Directions —
Whichever lines of the material contain "this", copy each of them.

Data provided —
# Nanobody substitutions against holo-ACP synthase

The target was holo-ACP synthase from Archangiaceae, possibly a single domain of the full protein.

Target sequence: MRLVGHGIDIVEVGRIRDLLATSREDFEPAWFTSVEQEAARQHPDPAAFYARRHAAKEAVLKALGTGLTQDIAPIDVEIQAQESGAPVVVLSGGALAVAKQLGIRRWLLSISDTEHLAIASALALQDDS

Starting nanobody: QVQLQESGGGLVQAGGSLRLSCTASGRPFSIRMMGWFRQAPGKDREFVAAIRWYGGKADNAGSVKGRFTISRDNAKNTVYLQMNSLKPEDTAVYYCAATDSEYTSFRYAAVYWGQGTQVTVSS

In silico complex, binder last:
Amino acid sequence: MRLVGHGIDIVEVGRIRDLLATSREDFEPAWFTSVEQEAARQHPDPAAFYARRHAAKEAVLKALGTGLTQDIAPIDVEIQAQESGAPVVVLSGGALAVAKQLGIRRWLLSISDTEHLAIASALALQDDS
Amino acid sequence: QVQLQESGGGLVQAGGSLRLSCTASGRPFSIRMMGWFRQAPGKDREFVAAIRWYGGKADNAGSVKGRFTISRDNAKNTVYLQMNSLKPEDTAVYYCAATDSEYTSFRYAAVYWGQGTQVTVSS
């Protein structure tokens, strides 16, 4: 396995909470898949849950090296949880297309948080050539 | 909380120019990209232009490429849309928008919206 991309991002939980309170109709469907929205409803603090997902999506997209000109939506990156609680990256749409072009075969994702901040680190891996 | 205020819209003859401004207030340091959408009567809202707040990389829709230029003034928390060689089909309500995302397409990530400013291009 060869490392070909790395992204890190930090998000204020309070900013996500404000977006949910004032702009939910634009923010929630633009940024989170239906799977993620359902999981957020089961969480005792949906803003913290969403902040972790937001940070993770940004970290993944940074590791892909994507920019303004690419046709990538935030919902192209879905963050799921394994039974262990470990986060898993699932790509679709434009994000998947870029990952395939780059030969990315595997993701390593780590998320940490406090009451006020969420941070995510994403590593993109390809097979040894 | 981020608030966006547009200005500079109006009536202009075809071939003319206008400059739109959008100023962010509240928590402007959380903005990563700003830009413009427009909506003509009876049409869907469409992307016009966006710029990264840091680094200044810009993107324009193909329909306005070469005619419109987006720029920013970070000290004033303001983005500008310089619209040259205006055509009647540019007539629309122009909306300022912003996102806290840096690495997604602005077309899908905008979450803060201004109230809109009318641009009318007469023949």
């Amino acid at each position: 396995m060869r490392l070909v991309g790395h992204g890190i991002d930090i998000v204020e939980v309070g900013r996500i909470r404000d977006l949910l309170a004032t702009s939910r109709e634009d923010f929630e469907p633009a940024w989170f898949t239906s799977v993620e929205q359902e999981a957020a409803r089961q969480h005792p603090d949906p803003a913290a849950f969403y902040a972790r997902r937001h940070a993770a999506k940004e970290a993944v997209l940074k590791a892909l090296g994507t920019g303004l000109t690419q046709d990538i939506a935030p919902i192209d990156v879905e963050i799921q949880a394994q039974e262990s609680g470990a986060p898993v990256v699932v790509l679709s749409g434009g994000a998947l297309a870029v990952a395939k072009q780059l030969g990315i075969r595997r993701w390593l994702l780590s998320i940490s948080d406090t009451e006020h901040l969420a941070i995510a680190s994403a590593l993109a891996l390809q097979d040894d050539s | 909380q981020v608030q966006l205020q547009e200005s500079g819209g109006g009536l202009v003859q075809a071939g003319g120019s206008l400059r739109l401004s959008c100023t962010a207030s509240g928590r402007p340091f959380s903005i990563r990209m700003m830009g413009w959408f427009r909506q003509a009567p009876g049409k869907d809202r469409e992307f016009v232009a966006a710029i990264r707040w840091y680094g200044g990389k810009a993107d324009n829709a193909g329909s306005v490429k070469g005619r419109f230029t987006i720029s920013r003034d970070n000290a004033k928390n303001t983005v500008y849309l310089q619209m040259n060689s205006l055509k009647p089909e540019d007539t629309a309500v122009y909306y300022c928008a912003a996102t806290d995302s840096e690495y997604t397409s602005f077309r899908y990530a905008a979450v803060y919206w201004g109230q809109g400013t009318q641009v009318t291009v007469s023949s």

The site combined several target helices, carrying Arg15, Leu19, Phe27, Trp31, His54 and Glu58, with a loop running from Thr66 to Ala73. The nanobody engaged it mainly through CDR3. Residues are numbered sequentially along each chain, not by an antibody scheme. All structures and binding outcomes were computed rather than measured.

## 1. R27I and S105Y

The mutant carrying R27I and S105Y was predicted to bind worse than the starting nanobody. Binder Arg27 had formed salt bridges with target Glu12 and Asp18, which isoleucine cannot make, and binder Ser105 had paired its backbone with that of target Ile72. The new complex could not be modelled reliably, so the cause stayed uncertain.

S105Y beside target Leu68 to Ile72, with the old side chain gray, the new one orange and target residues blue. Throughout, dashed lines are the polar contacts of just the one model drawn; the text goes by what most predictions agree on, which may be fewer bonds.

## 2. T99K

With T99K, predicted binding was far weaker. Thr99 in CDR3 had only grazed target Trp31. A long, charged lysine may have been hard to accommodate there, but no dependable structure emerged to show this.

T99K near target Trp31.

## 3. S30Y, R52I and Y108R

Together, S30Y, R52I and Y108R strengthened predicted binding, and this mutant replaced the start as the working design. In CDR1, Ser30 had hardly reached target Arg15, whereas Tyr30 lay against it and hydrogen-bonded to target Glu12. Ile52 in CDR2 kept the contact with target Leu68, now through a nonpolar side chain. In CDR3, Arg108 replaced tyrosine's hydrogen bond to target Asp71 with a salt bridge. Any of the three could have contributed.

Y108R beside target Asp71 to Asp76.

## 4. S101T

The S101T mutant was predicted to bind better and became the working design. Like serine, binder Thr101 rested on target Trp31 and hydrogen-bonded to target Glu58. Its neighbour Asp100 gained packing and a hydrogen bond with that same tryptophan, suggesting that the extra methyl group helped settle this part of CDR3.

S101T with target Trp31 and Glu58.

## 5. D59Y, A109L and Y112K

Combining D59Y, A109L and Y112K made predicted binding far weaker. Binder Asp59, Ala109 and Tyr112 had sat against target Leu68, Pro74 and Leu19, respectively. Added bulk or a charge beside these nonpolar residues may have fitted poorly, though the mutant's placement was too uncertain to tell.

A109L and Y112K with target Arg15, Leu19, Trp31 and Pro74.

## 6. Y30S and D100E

Response to the task —
With T99K, predicted binding was far weaker. Thr99 in CDR3 had only grazed target Trp31. A long, charged lysine may have been hard to accommodate there, but no dependable structure emerged to show this.
Together, S30Y, R52I and Y108R strengthened predicted binding, and this mutant replaced the start as the working design. In CDR1, Ser30 had hardly reached target Arg15, whereas Tyr30 lay against it and hydrogen-bonded to target Glu12. Ile52 in CDR2 kept the contact with target Leu68, now through a nonpolar side chain. In CDR3, Arg108 replaced tyrosine's hydrogen bond to target Asp71 with a salt bridge. Any of the three could have contributed.
The S101T mutant was predicted to bind better and became the working design. Like serine, binder Thr101 rested on target Trp31 and hydrogen-bonded to target Glu58. Its neighbour Asp100 gained packing and a hydrogen bond with that same tryptophan, suggesting that the extra methyl group helped settle this part of CDR3.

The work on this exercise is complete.